Why Pembina stock looks more dependable today
If you don’t know it already, Pembina Pipeline operates one of the largest energy transportation and midstream networks in Canada, moving crude oil, natural gas, and natural gas liquids through pipelines, processing facilities, and export infrastructure.
PPL stock is currently trading at $50.91 per share and has a market cap of about $29.6 billion. Pembina pays a quarterly dividend and offers an annualized dividend yield of roughly 5.6%, which continues to appeal to most income-focused investors. More importantly, its contract-based infrastructure business tends to hold up better even when markets feel uncertain.

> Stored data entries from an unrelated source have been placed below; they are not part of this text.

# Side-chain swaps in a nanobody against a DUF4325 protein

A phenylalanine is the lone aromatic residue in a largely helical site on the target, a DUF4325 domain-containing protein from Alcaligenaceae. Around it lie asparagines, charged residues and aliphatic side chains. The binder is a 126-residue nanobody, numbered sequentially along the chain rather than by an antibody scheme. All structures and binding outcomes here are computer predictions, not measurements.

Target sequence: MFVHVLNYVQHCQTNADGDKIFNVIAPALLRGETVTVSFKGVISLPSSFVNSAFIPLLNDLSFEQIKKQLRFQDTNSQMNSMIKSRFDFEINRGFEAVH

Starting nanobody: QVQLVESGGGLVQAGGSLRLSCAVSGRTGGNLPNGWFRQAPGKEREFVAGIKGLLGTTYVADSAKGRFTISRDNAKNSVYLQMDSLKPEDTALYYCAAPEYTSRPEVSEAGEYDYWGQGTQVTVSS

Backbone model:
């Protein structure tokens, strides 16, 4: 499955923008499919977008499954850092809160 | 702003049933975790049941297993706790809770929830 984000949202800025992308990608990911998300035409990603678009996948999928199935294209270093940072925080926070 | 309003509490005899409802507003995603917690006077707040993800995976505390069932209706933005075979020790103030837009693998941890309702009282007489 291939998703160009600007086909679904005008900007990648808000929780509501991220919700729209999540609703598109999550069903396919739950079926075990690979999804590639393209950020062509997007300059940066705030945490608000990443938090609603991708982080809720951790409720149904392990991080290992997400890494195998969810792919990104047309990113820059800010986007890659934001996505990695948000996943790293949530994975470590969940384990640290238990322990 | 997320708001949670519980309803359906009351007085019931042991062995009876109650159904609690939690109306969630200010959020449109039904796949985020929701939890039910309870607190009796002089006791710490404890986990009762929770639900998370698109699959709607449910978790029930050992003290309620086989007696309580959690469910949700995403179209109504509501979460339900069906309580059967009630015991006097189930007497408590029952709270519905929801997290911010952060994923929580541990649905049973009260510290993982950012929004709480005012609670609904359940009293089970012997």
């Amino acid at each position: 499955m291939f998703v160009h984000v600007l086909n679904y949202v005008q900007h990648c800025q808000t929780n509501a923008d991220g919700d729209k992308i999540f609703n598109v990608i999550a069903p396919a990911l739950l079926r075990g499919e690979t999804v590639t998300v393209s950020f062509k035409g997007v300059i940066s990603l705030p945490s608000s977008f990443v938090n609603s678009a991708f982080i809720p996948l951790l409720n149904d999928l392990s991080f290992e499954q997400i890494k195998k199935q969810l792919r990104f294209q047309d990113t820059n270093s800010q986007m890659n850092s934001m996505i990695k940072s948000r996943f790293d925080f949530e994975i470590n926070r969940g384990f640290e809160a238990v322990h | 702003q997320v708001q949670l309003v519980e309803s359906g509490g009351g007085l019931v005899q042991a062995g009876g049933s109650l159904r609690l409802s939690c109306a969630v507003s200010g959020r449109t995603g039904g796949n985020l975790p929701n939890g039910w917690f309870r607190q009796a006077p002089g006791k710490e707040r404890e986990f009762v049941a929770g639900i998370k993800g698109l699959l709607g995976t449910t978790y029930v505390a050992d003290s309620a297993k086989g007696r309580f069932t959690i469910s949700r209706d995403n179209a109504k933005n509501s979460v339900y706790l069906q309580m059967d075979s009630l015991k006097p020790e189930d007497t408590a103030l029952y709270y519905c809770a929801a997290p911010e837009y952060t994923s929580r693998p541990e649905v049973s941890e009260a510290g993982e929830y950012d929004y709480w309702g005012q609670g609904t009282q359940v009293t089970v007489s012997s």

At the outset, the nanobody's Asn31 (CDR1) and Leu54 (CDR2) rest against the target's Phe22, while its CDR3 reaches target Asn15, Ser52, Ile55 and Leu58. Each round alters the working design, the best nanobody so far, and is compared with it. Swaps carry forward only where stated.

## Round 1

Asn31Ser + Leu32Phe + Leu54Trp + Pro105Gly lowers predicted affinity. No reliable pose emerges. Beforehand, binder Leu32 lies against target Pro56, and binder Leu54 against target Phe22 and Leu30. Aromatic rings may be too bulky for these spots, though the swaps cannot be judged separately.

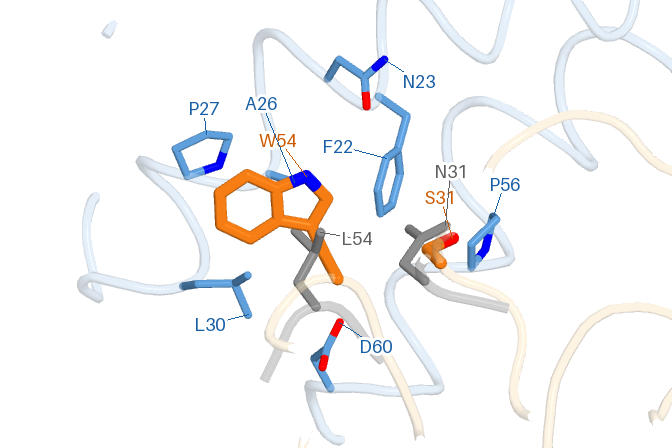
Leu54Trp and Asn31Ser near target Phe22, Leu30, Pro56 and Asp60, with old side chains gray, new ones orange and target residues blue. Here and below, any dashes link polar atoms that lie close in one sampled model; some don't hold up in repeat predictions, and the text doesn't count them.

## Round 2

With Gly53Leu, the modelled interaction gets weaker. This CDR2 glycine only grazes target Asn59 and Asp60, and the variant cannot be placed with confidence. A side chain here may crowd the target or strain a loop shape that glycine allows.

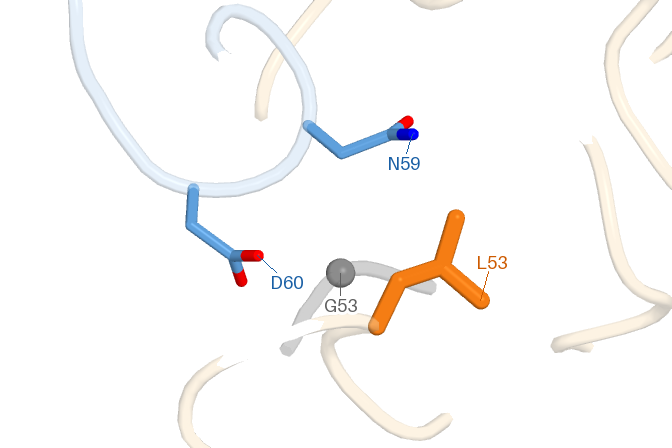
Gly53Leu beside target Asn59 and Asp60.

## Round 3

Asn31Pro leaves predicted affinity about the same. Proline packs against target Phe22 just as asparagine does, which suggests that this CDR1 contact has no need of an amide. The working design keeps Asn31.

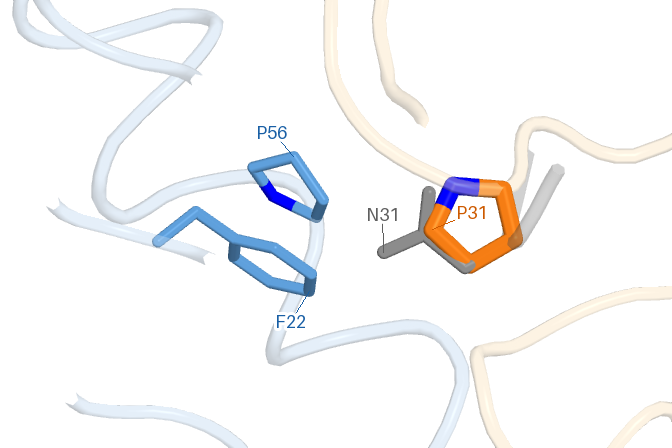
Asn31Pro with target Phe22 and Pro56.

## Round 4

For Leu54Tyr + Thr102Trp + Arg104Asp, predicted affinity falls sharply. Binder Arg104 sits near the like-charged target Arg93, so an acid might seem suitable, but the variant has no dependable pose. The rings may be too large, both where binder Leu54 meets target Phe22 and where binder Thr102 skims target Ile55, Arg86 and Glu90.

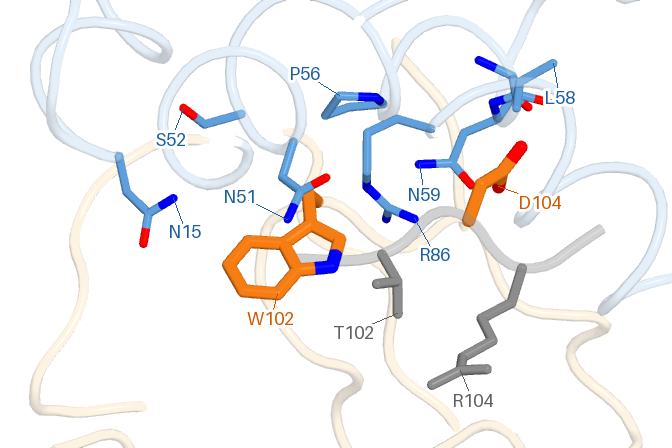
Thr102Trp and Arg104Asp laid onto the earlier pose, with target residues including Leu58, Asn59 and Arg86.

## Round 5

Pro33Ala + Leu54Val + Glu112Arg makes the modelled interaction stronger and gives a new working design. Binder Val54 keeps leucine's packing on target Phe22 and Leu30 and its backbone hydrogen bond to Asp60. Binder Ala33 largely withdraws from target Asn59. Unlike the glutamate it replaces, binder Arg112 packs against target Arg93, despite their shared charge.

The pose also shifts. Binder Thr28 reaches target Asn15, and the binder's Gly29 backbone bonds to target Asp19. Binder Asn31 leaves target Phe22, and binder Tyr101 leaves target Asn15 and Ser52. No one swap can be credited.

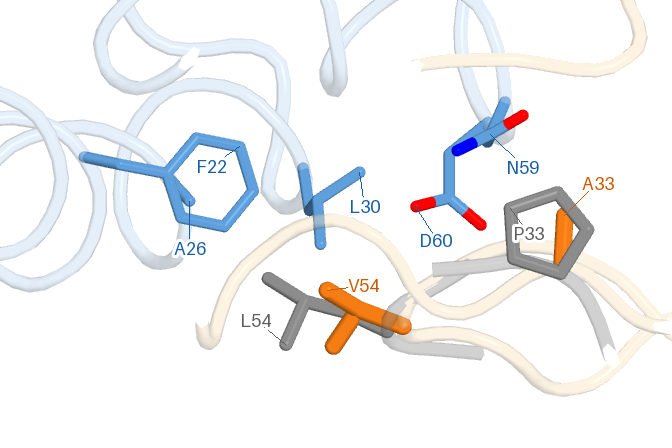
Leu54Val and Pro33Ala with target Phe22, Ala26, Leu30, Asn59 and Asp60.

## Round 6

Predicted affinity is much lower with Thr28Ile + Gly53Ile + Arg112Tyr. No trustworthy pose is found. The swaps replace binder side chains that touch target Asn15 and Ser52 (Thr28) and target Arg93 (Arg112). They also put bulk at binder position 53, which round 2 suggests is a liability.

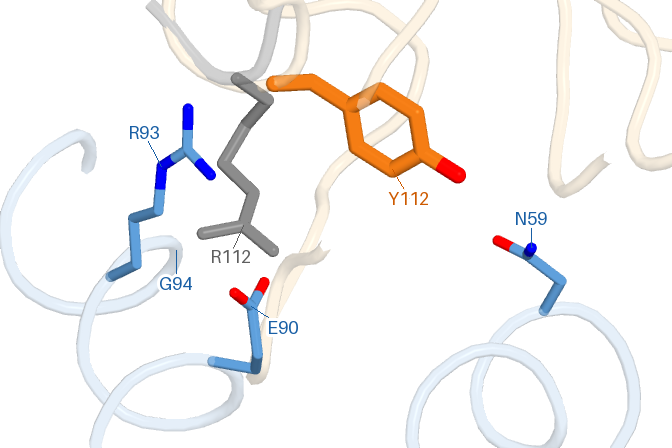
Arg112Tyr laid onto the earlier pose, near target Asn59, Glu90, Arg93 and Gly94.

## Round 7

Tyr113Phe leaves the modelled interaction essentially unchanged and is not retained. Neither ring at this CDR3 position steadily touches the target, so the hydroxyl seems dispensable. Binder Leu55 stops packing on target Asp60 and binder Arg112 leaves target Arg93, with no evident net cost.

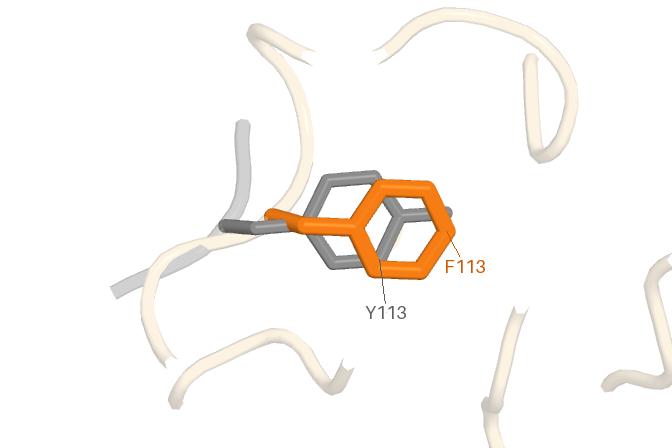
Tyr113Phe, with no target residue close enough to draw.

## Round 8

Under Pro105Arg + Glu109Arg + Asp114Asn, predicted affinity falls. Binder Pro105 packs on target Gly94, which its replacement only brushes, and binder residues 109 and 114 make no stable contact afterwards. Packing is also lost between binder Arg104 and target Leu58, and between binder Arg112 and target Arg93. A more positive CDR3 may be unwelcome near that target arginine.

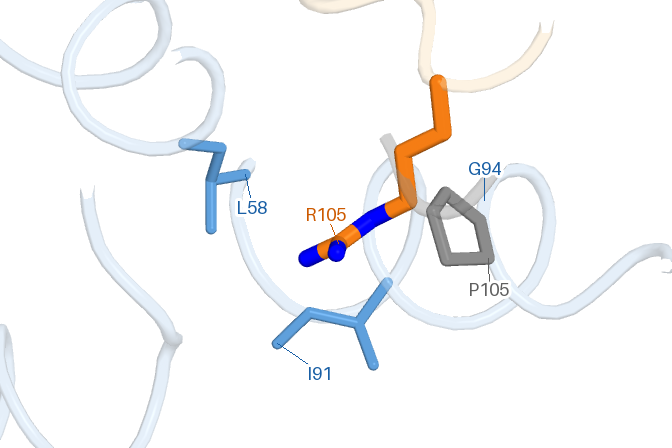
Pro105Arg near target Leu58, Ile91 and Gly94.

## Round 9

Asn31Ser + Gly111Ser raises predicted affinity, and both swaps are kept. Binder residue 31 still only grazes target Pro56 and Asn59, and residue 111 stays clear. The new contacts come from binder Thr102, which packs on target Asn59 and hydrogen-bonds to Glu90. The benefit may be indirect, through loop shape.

Cash flow backed by long-term contracts
In the third quarter of 2025, Pembina posted adjusted EBITDA (earnings before interest, taxes, depreciation, and amortization) of $1.03 billion. That marked a small year-over-year increase due to higher contracted volumes and inflation-linked toll adjustments on its key systems, such as the Peace Pipeline. Its pipelines segment continued to benefit from stronger demand and improved utilization.

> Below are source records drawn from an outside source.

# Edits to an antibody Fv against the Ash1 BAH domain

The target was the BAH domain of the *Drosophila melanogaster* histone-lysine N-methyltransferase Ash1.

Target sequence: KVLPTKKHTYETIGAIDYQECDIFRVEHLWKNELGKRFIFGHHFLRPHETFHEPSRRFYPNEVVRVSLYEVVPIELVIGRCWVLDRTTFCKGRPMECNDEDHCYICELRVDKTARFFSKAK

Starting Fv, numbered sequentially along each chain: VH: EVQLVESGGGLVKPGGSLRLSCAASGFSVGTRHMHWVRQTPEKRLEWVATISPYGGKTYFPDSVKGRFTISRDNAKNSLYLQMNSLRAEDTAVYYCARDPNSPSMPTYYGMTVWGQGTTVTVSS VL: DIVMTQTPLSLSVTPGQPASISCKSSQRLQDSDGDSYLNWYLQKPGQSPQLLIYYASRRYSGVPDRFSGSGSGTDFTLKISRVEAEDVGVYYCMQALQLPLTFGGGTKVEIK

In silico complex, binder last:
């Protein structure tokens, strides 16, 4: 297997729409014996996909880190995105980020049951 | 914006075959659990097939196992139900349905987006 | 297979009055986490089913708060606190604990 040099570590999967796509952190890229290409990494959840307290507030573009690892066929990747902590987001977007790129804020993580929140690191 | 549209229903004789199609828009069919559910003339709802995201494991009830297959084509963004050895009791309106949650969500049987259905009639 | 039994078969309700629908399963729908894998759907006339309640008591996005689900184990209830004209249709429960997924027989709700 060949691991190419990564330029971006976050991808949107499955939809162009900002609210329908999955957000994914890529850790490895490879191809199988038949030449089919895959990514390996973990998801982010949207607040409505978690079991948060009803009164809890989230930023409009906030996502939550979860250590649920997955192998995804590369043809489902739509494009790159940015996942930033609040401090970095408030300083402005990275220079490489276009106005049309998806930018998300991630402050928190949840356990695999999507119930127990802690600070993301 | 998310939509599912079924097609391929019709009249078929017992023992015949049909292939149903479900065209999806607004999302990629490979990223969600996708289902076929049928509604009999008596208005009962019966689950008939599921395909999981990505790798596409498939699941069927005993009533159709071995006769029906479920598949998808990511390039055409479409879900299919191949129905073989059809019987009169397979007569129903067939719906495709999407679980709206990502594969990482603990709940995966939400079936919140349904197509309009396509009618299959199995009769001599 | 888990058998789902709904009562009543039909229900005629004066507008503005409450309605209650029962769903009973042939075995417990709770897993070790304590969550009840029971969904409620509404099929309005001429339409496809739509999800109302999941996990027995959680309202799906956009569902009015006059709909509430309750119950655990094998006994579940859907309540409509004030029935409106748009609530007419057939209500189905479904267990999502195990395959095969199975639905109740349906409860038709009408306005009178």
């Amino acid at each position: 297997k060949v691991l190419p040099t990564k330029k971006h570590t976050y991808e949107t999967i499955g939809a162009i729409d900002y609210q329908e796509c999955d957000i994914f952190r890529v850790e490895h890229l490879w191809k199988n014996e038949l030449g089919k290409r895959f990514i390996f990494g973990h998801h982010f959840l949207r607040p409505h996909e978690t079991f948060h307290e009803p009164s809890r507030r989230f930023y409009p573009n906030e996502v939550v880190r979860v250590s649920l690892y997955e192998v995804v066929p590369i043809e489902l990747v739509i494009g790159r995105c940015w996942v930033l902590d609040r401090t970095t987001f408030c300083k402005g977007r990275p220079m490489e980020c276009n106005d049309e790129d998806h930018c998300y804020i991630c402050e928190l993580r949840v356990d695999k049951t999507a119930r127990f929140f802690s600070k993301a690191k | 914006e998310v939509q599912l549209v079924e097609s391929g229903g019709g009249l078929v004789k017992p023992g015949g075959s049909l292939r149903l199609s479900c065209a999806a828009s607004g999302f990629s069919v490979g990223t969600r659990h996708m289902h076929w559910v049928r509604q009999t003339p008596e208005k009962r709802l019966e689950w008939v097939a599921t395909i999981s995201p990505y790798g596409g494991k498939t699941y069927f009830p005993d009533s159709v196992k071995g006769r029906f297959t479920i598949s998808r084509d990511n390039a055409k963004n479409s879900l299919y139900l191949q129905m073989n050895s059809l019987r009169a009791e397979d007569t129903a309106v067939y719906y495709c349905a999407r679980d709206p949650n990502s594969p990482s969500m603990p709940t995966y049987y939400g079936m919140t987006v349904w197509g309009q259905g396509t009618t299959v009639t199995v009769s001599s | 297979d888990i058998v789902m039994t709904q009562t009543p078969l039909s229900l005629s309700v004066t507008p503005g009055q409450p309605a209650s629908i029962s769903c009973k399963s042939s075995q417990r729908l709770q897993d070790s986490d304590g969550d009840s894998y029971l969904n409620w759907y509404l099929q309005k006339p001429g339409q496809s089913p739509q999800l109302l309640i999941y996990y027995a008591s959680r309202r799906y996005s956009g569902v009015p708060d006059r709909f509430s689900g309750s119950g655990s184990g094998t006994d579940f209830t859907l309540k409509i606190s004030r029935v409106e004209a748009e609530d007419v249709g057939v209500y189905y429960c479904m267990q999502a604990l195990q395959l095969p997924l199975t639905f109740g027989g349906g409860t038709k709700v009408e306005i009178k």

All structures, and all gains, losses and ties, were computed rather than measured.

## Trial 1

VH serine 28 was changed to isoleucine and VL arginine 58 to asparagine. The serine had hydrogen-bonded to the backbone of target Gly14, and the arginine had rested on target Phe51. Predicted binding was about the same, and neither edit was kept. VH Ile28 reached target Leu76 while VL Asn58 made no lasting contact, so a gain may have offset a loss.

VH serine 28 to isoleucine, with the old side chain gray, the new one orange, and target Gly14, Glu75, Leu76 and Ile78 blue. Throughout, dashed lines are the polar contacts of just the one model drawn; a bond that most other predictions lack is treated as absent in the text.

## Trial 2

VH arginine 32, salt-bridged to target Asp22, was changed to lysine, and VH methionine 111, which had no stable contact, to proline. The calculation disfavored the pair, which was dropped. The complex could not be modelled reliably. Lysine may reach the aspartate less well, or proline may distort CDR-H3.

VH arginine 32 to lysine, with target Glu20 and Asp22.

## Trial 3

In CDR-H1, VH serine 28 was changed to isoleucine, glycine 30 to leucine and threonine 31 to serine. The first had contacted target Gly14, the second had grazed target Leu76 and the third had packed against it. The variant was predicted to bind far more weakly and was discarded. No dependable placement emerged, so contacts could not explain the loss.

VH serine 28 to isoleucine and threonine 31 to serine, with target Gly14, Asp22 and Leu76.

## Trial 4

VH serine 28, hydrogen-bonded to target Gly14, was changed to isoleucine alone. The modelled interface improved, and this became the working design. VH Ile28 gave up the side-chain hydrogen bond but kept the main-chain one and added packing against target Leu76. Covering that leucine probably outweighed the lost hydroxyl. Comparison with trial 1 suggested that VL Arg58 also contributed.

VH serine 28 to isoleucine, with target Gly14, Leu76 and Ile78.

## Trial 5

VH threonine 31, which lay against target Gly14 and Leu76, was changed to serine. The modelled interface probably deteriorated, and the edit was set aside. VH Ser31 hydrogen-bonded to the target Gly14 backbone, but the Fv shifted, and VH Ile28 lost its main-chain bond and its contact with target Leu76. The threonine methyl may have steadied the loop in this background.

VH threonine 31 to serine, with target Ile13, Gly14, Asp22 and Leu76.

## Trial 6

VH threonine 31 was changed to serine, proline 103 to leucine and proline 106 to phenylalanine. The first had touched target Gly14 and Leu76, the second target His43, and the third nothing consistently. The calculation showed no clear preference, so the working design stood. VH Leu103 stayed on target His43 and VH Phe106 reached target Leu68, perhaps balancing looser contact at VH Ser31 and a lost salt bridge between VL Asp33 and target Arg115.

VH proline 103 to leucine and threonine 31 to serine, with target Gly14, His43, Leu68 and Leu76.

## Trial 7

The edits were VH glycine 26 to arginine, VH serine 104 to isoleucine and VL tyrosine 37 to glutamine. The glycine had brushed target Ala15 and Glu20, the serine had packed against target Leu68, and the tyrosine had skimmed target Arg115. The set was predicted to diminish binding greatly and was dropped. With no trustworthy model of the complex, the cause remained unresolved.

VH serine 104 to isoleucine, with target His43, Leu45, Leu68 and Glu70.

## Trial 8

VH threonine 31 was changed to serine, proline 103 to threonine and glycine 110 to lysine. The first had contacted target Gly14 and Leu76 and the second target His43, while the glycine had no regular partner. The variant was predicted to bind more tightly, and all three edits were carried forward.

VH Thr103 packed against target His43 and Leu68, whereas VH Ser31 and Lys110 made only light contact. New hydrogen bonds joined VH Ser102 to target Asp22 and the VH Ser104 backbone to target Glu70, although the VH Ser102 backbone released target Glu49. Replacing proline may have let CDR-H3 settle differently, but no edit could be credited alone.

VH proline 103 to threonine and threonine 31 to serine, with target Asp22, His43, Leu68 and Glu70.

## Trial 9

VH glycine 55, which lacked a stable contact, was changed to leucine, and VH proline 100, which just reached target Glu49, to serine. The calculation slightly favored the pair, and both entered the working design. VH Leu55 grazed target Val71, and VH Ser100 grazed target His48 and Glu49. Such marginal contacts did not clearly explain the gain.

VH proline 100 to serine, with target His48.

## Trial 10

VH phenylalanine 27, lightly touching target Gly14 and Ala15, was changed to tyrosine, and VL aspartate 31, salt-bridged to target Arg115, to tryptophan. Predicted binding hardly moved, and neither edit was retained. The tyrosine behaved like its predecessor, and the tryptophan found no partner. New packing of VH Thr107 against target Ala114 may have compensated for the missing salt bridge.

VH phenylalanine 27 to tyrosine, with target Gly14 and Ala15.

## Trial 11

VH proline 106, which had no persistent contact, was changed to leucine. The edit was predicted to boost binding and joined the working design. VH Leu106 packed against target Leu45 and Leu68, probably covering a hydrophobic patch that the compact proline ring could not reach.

Meanwhile, the energy infrastructure giant’s facilities also contributed positively as natural gas processing volumes increased, especially in the Duvernay region. More importantly, Pembina’s adjusted cash flow from operating activities in the latest quarter came in at $648 million, which comfortably covered its dividend payments.
This type of cash flow profile is important for anyone looking for a top Canadian dividend stock, especially when dividend growth for many other companies is being paused.
Long-term projects add dividend income visibility
My confidence in Pembina’s dividend sustainability also comes from its long runway of contracted growth projects. Interestingly, the company is advancing more than $1 billion worth of pipeline expansions designed to support rising production across the Montney, Duvernay, and Deep Basin regions. Many of these projects are backed by long-term take-or-pay agreements, which allow it to lock in revenue regardless of short-term commodity price swings.
In addition, Pembina is moving forward with Cedar LNG (liquefied natural gas), a large export project that recently secured a 20-year agreement with PETRONAS for most of its capacity. That deal is expected to provide Pembina Pipeline with stable, long-duration cash flow once the project enters service later this decade.
Foolish takeaway
For dividend investors comparing available options on the TSX today, Pembina offers a great combination of attractive yield, cash flow visibility, and contract-backed growth that currently feels more reassuring than Telus. That balance of fundamentals is exactly why Pembina looks way more stable as a top Canadian dividend stock than most others right now.